* _Your assignment_: Every line below that has the string "explain" needs to be copied.

* _Input records_:
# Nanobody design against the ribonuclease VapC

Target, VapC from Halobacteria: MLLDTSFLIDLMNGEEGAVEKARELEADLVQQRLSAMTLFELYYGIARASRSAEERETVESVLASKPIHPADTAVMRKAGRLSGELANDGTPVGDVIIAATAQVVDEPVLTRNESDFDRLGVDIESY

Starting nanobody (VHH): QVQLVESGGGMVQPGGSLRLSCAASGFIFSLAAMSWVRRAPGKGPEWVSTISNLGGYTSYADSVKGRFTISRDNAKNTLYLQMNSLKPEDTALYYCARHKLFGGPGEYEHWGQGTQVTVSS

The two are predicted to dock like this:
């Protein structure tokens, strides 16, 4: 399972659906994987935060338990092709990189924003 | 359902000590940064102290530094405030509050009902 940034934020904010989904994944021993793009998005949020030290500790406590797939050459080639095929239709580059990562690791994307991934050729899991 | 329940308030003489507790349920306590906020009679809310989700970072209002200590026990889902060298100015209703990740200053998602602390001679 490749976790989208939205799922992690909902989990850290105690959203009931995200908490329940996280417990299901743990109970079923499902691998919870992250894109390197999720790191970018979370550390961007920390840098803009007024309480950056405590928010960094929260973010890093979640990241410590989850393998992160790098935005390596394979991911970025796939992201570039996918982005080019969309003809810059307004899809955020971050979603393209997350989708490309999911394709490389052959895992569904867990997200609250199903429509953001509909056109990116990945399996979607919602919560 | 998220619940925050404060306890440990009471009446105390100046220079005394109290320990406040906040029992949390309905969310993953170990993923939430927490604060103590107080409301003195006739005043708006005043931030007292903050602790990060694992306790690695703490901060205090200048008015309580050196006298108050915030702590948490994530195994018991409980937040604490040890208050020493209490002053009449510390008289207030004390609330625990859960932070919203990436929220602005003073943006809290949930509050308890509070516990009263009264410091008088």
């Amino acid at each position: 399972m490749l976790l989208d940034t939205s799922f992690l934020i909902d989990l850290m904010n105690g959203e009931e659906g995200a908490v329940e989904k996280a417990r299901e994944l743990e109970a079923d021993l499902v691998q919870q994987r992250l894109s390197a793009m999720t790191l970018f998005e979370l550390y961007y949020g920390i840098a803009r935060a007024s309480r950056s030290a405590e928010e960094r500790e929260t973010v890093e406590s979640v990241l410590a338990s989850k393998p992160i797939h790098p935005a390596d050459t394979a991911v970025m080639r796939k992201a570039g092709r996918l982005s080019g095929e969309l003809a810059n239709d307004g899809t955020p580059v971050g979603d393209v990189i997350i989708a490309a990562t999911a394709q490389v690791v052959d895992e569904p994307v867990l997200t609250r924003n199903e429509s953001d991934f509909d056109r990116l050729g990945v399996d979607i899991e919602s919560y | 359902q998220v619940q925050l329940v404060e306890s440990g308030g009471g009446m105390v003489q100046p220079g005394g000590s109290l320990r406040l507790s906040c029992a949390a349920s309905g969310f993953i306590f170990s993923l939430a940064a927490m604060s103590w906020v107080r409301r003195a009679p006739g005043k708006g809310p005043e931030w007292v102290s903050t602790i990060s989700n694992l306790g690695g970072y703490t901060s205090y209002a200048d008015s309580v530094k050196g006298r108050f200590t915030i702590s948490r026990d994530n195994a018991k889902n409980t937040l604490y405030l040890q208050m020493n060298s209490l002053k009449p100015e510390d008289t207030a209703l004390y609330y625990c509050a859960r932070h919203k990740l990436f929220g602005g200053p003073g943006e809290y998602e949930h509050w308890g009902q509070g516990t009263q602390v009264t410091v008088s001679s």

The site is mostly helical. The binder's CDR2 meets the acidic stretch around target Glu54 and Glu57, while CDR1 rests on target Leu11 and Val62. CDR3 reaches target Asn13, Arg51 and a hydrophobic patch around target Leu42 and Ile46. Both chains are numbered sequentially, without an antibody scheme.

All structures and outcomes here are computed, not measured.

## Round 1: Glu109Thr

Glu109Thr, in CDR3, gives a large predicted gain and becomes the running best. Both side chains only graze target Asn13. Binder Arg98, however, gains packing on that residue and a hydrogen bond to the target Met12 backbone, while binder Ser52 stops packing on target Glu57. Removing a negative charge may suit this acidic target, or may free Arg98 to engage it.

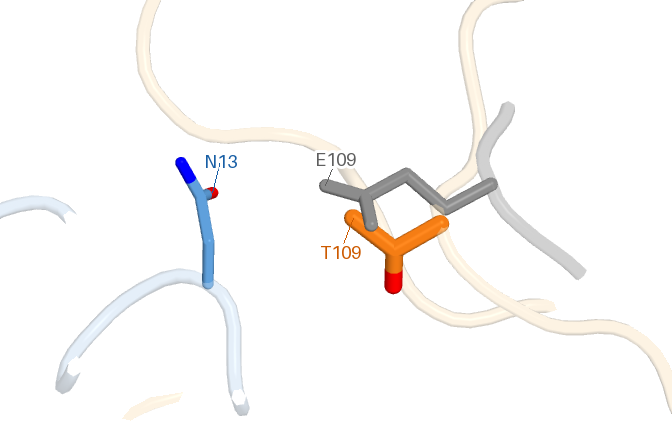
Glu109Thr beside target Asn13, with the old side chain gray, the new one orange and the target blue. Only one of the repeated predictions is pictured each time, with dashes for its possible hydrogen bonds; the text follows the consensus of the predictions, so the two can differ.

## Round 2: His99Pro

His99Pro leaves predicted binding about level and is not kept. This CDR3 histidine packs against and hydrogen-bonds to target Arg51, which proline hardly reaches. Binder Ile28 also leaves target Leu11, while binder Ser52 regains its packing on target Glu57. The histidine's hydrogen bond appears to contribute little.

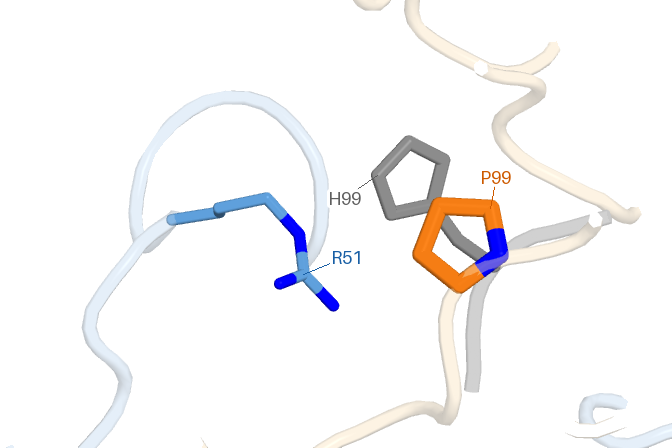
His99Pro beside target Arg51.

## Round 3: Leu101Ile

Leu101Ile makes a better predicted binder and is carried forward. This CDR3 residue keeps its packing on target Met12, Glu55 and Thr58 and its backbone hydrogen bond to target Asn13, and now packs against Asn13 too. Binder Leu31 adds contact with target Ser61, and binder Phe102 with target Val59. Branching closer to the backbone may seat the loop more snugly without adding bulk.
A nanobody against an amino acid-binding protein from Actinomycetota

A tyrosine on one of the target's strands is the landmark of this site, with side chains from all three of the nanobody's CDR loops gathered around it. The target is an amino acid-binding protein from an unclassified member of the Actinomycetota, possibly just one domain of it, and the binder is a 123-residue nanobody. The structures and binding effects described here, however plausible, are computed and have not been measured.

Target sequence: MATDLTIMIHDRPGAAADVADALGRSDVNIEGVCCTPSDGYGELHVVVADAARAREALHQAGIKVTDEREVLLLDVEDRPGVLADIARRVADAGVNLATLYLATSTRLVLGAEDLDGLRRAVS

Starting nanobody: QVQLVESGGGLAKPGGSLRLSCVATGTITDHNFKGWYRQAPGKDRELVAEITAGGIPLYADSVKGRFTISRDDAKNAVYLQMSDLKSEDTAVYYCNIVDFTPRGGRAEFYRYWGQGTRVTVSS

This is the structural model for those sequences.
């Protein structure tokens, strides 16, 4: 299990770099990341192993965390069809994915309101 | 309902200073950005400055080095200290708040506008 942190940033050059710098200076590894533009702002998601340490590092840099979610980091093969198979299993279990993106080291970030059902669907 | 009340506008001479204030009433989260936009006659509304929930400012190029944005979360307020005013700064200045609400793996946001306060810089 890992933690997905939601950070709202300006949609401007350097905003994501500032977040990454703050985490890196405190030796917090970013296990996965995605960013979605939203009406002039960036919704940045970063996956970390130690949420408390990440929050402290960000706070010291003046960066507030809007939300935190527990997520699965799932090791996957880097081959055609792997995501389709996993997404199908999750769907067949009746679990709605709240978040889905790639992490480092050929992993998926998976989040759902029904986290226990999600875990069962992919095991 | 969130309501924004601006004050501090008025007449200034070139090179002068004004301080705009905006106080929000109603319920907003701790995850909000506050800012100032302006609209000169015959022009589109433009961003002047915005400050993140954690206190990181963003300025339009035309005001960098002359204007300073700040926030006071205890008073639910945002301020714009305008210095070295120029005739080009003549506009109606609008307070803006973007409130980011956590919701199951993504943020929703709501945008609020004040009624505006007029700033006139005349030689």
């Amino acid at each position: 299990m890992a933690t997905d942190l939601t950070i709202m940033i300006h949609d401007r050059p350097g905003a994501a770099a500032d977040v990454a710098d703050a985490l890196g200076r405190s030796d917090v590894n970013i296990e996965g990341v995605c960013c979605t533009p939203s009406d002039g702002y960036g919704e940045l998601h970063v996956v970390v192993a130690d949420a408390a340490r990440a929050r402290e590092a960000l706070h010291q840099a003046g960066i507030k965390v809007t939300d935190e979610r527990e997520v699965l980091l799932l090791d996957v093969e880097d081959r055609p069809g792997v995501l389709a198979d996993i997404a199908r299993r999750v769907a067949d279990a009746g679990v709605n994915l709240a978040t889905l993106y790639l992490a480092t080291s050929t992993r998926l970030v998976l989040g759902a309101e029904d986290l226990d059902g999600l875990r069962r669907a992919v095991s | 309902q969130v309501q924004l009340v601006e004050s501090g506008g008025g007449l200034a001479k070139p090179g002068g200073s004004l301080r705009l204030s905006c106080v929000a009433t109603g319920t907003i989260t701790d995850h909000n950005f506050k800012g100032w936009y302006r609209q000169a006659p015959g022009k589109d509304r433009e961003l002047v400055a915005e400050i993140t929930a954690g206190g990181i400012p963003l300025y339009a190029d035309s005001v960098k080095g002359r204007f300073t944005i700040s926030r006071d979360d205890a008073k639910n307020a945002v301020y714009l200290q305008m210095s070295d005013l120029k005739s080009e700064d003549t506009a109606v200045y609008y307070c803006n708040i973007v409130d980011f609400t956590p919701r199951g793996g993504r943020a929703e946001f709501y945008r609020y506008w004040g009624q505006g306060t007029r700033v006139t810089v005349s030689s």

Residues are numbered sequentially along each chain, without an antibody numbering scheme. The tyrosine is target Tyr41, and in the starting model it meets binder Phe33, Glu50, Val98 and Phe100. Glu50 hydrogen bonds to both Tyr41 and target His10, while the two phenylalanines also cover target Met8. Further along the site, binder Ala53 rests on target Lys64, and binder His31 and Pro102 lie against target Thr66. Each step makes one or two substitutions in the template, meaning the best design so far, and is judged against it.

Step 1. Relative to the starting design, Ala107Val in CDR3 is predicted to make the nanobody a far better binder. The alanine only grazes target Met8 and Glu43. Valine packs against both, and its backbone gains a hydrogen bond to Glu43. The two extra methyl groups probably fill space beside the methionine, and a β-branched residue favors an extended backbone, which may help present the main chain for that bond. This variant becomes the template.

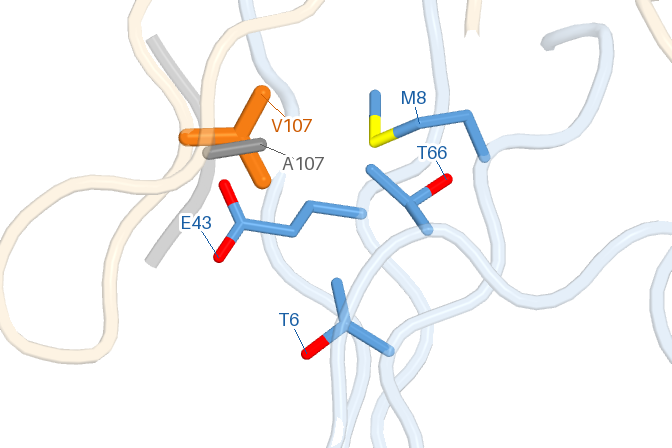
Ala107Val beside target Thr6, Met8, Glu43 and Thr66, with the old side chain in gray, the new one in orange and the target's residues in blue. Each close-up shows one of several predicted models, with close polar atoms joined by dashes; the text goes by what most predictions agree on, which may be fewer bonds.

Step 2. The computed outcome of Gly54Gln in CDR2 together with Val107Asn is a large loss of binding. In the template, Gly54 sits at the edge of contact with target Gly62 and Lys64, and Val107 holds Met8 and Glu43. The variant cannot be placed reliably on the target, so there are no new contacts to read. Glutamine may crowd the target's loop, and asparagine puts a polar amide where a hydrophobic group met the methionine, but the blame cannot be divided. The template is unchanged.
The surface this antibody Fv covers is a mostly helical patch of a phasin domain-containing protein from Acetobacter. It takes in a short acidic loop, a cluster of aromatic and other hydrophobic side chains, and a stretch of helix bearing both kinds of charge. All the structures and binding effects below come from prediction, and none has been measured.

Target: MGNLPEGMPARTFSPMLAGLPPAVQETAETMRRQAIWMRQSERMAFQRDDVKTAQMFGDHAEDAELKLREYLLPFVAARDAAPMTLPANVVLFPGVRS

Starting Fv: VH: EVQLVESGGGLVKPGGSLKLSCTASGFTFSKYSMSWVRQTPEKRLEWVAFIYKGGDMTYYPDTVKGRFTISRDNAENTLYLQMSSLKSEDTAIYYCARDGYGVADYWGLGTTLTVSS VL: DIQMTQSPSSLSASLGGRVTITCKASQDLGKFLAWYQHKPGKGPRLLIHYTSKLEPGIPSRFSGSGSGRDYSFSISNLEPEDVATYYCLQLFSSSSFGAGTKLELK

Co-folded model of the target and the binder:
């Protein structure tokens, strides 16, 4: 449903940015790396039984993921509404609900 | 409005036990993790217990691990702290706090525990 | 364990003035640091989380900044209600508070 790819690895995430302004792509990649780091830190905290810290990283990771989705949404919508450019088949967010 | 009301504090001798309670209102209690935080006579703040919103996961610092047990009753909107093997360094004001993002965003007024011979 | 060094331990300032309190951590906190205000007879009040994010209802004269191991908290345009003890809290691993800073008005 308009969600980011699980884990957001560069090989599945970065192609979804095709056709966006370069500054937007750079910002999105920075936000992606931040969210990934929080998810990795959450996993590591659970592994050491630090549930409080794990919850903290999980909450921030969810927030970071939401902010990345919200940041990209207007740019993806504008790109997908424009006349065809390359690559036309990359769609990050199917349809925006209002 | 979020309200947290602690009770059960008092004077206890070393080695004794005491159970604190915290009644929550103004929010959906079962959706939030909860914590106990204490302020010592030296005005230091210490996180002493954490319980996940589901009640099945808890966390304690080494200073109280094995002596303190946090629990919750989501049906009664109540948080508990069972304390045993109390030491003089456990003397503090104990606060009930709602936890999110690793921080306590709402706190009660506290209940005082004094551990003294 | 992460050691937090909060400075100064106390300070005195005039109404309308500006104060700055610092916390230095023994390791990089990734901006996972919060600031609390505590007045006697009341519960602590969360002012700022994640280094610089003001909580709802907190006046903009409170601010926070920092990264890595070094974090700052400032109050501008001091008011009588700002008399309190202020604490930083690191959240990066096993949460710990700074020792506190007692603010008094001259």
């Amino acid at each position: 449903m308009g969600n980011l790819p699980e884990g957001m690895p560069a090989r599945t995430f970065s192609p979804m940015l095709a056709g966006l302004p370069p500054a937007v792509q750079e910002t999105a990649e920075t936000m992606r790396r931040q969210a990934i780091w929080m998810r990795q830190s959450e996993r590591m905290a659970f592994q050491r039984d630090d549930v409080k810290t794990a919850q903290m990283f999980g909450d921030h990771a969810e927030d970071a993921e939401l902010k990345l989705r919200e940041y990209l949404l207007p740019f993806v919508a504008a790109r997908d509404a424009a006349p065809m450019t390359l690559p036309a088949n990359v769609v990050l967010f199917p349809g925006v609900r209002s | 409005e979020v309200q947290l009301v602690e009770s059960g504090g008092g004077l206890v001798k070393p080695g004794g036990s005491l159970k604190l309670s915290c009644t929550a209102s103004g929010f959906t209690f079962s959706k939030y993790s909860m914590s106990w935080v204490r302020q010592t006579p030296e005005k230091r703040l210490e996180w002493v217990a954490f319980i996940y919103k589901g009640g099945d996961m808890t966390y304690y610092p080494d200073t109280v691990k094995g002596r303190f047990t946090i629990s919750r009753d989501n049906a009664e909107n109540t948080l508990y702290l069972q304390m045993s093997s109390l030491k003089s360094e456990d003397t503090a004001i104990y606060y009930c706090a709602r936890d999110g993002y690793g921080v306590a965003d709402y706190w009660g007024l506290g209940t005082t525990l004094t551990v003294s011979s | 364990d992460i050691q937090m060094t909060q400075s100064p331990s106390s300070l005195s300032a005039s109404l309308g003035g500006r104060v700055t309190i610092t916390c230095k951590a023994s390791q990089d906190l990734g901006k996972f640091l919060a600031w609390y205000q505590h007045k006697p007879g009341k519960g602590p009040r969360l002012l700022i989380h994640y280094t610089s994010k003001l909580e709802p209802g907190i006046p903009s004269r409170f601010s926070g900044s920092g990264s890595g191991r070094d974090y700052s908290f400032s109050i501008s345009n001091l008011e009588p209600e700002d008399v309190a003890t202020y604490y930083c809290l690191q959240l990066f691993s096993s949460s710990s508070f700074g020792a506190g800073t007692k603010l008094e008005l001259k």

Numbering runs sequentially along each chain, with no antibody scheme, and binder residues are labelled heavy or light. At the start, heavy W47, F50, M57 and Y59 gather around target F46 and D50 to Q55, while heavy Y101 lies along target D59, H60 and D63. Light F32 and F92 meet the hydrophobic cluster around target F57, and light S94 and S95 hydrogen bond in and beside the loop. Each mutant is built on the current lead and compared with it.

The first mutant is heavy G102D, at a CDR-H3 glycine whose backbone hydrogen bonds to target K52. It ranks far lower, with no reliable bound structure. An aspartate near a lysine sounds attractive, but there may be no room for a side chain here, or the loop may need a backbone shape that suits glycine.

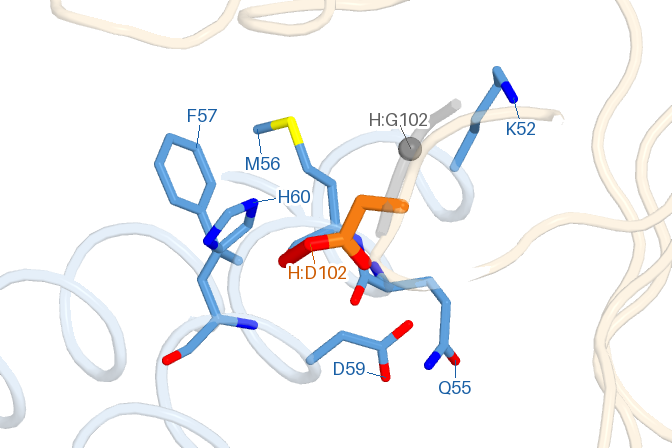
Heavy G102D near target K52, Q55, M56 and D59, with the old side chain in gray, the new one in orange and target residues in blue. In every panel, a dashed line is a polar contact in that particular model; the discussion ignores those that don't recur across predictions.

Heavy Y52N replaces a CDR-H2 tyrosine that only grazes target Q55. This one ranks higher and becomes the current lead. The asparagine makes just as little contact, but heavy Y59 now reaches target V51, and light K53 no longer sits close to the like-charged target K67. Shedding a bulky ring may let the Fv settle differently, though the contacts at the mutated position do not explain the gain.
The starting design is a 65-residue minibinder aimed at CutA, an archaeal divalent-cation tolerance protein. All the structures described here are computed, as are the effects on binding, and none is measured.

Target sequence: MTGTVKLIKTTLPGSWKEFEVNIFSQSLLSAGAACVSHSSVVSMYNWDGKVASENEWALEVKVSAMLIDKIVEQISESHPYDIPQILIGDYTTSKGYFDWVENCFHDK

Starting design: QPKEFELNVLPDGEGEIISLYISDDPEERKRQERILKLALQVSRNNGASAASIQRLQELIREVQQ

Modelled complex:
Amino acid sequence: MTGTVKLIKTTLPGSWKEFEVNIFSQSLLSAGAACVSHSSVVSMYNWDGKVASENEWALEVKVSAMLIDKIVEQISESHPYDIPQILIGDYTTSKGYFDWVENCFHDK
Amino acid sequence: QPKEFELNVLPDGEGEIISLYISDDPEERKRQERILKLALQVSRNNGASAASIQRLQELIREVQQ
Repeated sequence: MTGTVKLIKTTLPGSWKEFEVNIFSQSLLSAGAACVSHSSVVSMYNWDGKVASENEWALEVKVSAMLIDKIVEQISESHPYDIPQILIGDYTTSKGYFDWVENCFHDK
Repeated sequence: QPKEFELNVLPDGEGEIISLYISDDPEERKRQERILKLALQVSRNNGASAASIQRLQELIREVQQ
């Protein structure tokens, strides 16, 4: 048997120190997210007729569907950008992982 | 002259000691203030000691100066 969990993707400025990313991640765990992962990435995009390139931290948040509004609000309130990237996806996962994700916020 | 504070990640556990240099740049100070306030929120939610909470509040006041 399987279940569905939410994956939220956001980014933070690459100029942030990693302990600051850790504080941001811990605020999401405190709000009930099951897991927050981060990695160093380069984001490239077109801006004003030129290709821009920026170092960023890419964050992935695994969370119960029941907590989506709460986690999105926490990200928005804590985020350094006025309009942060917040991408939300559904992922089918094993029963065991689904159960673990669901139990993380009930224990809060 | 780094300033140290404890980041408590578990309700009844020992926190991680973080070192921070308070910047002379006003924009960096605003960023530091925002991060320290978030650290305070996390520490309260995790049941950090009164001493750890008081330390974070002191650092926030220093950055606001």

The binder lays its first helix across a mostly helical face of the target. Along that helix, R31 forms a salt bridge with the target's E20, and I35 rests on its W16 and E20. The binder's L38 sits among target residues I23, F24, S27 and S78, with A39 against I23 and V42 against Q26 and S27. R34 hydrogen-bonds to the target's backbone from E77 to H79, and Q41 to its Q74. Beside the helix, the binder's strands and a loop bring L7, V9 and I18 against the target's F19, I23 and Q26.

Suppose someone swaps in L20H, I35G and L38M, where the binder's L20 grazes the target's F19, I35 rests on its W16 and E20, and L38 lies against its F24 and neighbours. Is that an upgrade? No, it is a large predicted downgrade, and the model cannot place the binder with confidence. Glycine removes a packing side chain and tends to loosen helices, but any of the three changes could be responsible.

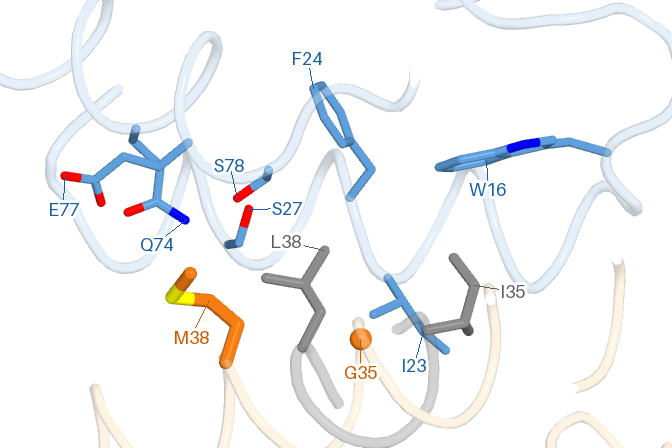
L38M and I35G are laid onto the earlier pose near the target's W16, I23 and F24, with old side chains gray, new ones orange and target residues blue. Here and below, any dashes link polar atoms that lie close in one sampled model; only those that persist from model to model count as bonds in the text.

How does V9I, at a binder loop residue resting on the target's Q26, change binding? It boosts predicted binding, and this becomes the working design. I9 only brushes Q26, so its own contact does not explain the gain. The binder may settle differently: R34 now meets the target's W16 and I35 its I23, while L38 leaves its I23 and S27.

* _Reply_:
Heavy Y52N replaces a CDR-H2 tyrosine that only grazes target Q55. This one ranks higher and becomes the current lead. The asparagine makes just as little contact, but heavy Y59 now reaches target V51, and light K53 no longer sits close to the like-charged target K67. Shedding a bulky ring may let the Fv settle differently, though the contacts at the mutated position do not explain the gain.
How does V9I, at a binder loop residue resting on the target's Q26, change binding? It boosts predicted binding, and this becomes the working design. I9 only brushes Q26, so its own contact does not explain the gain. The binder may settle differently: R34 now meets the target's W16 and I35 its I23, while L38 leaves its I23 and S27.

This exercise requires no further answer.